··· Extracted information
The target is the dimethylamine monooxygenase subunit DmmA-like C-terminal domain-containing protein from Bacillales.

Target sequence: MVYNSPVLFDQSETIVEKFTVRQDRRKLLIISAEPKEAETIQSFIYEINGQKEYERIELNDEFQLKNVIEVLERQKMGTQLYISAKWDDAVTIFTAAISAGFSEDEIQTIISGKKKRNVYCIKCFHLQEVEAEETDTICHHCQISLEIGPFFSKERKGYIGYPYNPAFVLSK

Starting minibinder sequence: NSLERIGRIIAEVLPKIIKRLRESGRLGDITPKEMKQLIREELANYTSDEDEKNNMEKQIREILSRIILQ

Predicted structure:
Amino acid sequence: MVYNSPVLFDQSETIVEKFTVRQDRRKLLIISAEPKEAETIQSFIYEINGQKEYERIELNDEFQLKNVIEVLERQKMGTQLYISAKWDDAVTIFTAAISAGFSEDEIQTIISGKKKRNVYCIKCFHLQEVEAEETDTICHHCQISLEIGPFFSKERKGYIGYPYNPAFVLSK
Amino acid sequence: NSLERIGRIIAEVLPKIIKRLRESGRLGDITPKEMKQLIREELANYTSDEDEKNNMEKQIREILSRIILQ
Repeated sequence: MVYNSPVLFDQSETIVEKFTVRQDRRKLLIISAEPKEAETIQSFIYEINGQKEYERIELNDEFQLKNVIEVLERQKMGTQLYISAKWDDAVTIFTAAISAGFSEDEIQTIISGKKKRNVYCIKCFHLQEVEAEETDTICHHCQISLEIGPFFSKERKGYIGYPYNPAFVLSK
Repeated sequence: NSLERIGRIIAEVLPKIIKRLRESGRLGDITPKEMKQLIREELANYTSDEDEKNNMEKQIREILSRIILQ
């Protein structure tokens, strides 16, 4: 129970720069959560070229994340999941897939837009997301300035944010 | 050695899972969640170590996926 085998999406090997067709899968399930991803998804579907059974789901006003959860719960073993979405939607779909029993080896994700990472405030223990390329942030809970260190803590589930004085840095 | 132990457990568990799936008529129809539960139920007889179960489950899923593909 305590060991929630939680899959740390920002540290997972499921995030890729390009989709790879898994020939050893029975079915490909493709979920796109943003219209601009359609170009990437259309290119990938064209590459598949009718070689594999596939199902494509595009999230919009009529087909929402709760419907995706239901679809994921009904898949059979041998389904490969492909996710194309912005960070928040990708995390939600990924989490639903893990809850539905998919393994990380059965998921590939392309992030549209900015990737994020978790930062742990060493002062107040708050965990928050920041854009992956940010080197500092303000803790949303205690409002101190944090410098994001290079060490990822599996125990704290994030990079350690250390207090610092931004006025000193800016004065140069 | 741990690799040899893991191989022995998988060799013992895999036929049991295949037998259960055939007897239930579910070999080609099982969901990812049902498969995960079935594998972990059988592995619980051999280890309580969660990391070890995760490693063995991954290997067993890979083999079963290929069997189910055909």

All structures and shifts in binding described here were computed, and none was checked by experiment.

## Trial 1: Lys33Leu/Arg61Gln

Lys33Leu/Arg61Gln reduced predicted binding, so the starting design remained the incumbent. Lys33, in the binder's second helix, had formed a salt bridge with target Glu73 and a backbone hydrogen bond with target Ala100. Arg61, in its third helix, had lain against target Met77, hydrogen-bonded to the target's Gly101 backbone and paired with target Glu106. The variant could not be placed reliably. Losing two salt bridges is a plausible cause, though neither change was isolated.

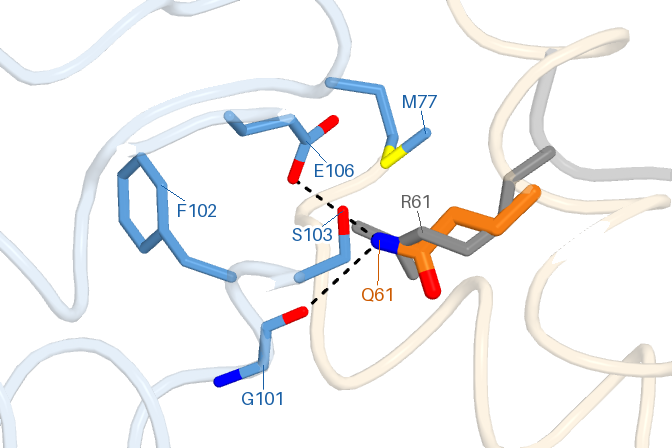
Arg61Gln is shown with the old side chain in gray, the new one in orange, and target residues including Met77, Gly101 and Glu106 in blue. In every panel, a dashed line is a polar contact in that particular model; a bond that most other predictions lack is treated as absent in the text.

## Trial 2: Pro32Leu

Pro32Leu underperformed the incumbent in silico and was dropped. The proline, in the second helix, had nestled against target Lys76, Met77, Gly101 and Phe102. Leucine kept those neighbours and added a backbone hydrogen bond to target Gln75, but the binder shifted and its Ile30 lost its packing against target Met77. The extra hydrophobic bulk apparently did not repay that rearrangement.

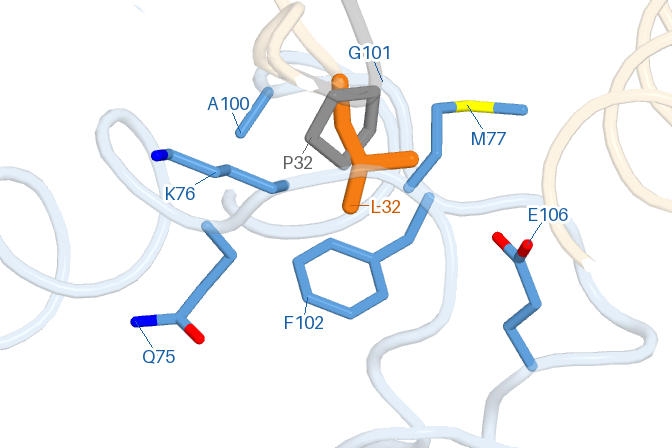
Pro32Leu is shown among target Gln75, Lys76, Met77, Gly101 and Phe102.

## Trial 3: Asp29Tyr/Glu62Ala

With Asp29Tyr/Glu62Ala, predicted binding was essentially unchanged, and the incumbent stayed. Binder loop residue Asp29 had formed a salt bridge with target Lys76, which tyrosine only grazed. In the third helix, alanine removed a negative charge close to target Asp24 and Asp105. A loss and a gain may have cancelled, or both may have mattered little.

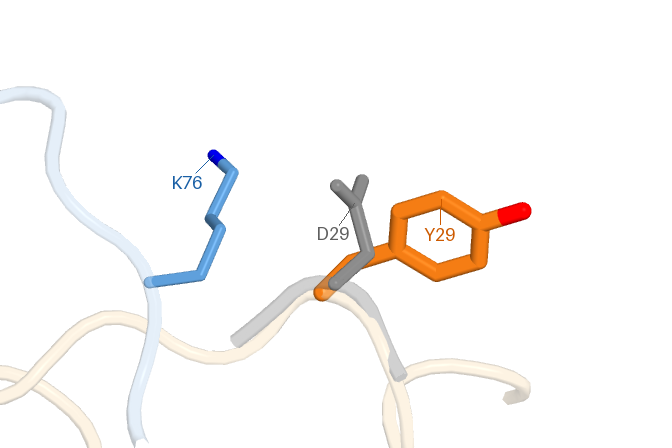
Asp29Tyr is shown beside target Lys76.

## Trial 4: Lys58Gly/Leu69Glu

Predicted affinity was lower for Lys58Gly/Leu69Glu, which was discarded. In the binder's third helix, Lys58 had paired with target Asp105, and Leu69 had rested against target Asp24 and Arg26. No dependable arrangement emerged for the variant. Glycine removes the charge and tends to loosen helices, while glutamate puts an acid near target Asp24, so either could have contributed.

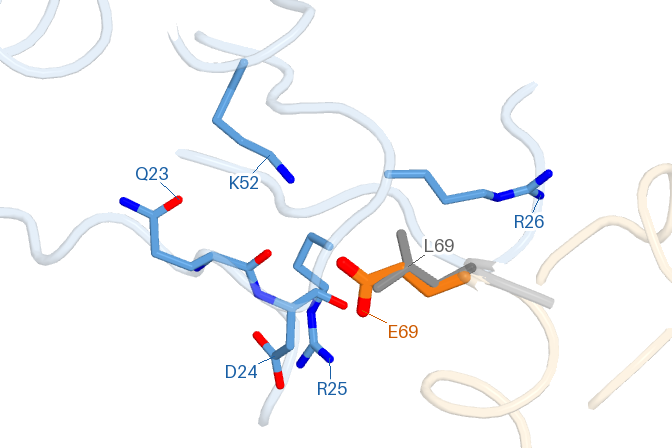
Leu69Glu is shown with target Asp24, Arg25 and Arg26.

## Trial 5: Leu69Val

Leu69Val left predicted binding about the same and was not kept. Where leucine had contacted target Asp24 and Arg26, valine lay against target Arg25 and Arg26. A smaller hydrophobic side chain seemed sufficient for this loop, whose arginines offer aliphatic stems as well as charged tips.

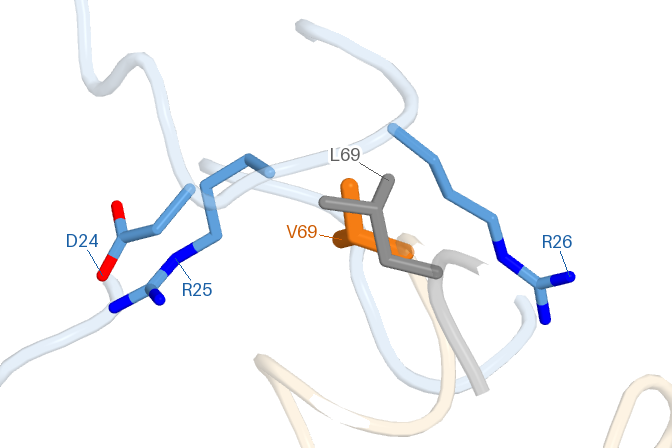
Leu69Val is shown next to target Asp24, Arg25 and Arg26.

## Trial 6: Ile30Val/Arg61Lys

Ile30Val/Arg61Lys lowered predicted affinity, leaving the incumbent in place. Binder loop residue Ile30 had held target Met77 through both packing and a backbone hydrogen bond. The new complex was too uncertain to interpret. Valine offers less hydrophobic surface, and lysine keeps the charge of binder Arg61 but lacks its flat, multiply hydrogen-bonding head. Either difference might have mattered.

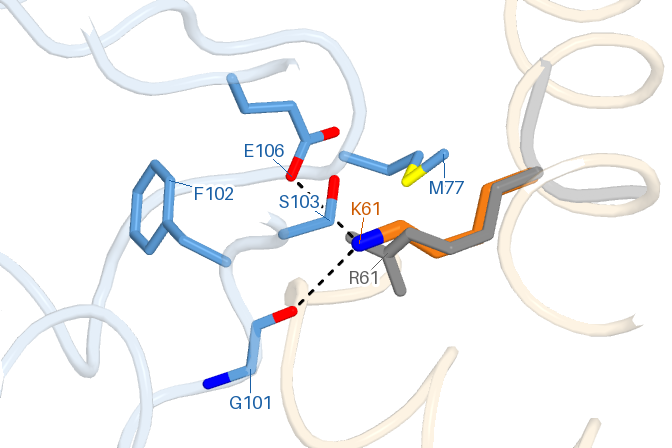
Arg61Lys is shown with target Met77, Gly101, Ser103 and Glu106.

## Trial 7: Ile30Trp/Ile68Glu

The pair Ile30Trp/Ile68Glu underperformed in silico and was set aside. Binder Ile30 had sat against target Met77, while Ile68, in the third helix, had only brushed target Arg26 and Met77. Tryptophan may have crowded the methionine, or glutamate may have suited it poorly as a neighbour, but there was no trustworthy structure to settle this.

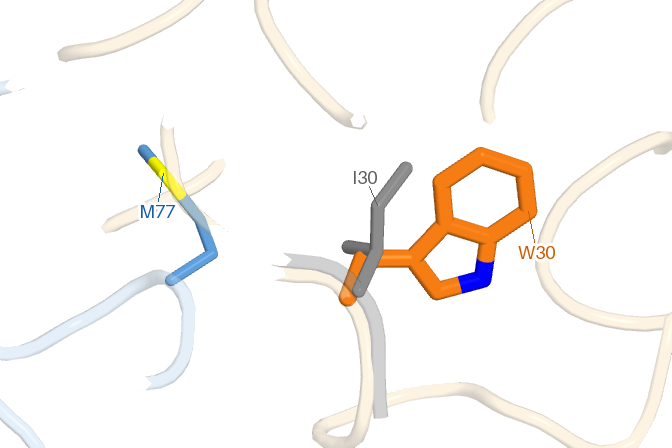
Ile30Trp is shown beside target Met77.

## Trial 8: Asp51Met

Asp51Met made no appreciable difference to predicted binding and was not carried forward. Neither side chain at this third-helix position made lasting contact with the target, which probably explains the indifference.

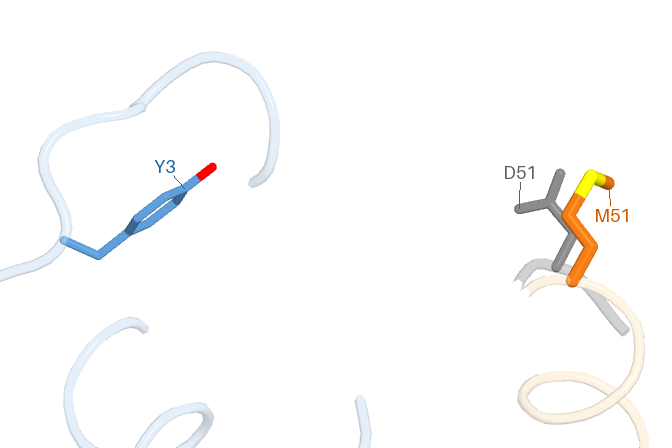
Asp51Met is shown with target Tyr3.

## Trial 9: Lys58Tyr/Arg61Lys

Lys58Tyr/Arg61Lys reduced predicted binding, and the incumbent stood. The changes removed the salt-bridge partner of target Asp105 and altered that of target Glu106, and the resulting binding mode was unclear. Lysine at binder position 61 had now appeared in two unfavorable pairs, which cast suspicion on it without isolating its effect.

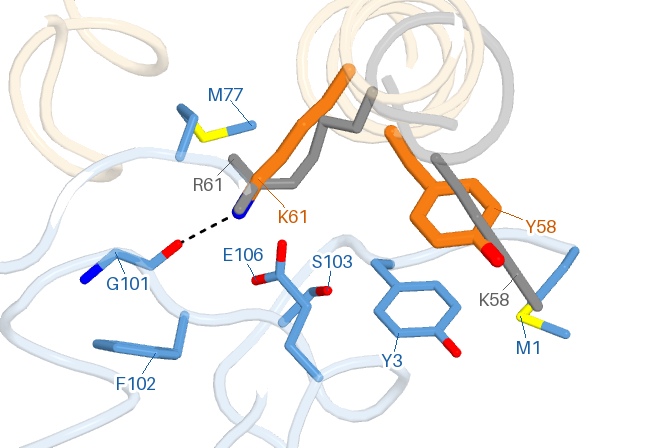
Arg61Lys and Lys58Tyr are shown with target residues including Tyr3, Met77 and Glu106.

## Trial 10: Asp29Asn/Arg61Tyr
······
··· Extracted information
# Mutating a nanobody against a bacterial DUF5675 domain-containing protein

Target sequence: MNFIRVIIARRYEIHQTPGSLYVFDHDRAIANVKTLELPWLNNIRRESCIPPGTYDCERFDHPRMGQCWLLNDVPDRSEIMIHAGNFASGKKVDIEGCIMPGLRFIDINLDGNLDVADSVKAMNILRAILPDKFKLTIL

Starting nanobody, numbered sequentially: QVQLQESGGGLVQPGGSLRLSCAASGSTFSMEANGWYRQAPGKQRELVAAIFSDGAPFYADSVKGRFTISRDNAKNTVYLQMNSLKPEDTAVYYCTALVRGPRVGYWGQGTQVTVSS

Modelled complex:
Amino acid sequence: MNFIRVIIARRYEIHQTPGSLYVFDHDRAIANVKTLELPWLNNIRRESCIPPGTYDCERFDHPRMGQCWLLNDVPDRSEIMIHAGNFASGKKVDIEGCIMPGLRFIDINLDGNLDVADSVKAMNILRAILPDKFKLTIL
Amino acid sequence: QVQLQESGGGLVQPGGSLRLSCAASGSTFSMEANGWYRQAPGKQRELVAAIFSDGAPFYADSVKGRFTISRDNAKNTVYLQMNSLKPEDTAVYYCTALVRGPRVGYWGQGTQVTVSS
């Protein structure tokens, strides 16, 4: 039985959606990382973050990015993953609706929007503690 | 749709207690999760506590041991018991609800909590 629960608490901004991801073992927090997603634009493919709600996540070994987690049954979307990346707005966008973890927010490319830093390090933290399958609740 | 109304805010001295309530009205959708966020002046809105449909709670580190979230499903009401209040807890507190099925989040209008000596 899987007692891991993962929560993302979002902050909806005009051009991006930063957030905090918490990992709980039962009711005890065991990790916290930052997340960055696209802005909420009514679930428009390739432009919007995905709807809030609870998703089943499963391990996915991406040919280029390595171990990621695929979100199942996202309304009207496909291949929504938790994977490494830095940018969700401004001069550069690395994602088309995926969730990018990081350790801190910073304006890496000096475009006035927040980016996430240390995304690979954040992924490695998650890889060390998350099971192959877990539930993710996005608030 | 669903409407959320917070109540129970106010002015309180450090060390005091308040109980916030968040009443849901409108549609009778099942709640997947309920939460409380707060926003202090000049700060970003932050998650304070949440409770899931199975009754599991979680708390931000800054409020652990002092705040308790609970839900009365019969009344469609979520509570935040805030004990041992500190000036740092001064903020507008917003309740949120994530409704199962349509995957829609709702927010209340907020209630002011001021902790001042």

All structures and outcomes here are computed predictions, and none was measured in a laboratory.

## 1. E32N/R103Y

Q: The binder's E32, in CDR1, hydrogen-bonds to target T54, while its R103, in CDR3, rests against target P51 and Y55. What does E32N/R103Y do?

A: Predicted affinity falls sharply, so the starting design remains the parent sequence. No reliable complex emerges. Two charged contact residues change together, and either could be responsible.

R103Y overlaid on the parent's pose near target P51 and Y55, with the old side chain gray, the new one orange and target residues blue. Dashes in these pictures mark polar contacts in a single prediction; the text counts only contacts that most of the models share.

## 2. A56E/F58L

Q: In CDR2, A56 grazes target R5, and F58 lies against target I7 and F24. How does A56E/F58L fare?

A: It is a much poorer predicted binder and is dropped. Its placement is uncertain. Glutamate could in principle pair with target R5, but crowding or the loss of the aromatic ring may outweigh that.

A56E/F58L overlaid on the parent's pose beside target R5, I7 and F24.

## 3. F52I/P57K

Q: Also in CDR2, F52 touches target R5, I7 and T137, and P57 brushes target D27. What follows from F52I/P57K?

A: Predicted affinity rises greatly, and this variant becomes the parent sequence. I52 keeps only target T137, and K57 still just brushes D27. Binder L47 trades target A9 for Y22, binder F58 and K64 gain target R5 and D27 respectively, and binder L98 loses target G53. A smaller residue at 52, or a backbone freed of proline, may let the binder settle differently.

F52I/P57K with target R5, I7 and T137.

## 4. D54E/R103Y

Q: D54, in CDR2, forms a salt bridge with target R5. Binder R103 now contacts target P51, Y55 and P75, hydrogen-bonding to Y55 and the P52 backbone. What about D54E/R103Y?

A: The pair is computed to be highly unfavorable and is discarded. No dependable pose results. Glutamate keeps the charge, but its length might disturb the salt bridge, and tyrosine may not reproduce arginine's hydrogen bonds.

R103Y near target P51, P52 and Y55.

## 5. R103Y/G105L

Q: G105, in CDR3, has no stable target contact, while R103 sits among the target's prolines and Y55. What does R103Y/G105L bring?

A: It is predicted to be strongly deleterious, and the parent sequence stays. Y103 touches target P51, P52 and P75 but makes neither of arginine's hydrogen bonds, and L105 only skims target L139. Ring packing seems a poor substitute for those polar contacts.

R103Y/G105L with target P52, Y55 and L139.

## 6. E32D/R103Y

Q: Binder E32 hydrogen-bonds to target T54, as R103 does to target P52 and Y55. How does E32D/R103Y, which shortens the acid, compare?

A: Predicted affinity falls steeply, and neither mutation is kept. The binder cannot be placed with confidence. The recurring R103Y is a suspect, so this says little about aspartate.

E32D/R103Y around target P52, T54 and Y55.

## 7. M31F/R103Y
······
··· Extracted information
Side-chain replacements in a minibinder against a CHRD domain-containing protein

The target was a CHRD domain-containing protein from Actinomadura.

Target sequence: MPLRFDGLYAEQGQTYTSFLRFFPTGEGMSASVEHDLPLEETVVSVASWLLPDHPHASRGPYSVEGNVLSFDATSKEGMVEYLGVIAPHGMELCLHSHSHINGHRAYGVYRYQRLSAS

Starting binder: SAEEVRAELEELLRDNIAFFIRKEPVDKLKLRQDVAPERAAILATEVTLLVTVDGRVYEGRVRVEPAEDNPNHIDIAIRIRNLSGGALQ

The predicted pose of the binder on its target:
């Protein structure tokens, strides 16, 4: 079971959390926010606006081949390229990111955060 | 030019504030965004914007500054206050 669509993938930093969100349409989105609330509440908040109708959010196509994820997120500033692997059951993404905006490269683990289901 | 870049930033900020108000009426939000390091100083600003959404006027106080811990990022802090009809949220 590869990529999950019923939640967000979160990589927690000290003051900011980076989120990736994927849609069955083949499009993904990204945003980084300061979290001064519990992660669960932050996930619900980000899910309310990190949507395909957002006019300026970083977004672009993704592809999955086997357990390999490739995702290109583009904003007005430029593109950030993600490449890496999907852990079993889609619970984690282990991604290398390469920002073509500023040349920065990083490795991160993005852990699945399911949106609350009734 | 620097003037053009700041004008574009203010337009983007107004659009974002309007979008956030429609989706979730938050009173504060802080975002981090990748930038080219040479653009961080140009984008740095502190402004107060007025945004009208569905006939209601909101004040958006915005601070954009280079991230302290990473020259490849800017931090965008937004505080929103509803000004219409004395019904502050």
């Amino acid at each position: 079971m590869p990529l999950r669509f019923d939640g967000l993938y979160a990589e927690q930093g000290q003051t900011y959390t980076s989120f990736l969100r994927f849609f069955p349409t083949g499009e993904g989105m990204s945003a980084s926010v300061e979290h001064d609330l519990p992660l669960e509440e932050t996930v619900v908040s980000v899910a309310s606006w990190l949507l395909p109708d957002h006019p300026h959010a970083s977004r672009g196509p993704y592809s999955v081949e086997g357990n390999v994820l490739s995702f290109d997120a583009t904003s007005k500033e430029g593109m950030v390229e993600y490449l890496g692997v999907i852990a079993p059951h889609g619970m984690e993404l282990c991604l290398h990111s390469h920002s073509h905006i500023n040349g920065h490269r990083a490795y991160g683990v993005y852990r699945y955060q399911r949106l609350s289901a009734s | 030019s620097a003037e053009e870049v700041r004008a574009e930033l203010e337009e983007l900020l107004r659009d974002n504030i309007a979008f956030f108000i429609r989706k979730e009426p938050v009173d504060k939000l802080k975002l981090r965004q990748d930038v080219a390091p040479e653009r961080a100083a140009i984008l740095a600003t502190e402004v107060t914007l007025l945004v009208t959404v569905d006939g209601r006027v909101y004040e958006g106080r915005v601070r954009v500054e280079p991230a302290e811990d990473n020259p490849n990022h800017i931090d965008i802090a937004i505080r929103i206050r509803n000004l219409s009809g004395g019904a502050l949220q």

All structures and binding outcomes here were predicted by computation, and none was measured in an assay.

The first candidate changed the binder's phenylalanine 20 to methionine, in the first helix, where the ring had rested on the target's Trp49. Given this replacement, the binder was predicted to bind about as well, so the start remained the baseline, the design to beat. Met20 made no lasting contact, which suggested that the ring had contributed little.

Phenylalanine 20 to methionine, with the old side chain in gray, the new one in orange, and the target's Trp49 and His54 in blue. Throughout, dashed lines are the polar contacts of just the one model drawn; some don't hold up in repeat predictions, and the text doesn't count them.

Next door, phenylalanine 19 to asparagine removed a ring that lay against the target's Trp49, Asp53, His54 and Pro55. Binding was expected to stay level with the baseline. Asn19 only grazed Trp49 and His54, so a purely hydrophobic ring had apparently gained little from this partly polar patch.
······
Task instructions:
Wherever a line of the records above contains the string "falls", copy that line out.

Reply:
A: Predicted affinity falls sharply, so the starting design remains the parent sequence. No reliable complex emerges. Two charged contact residues change together, and either could be responsible.
A: Predicted affinity falls steeply, and neither mutation is kept. The binder cannot be placed with confidence. The recurring R103Y is a suspect, so this says little about aspartate.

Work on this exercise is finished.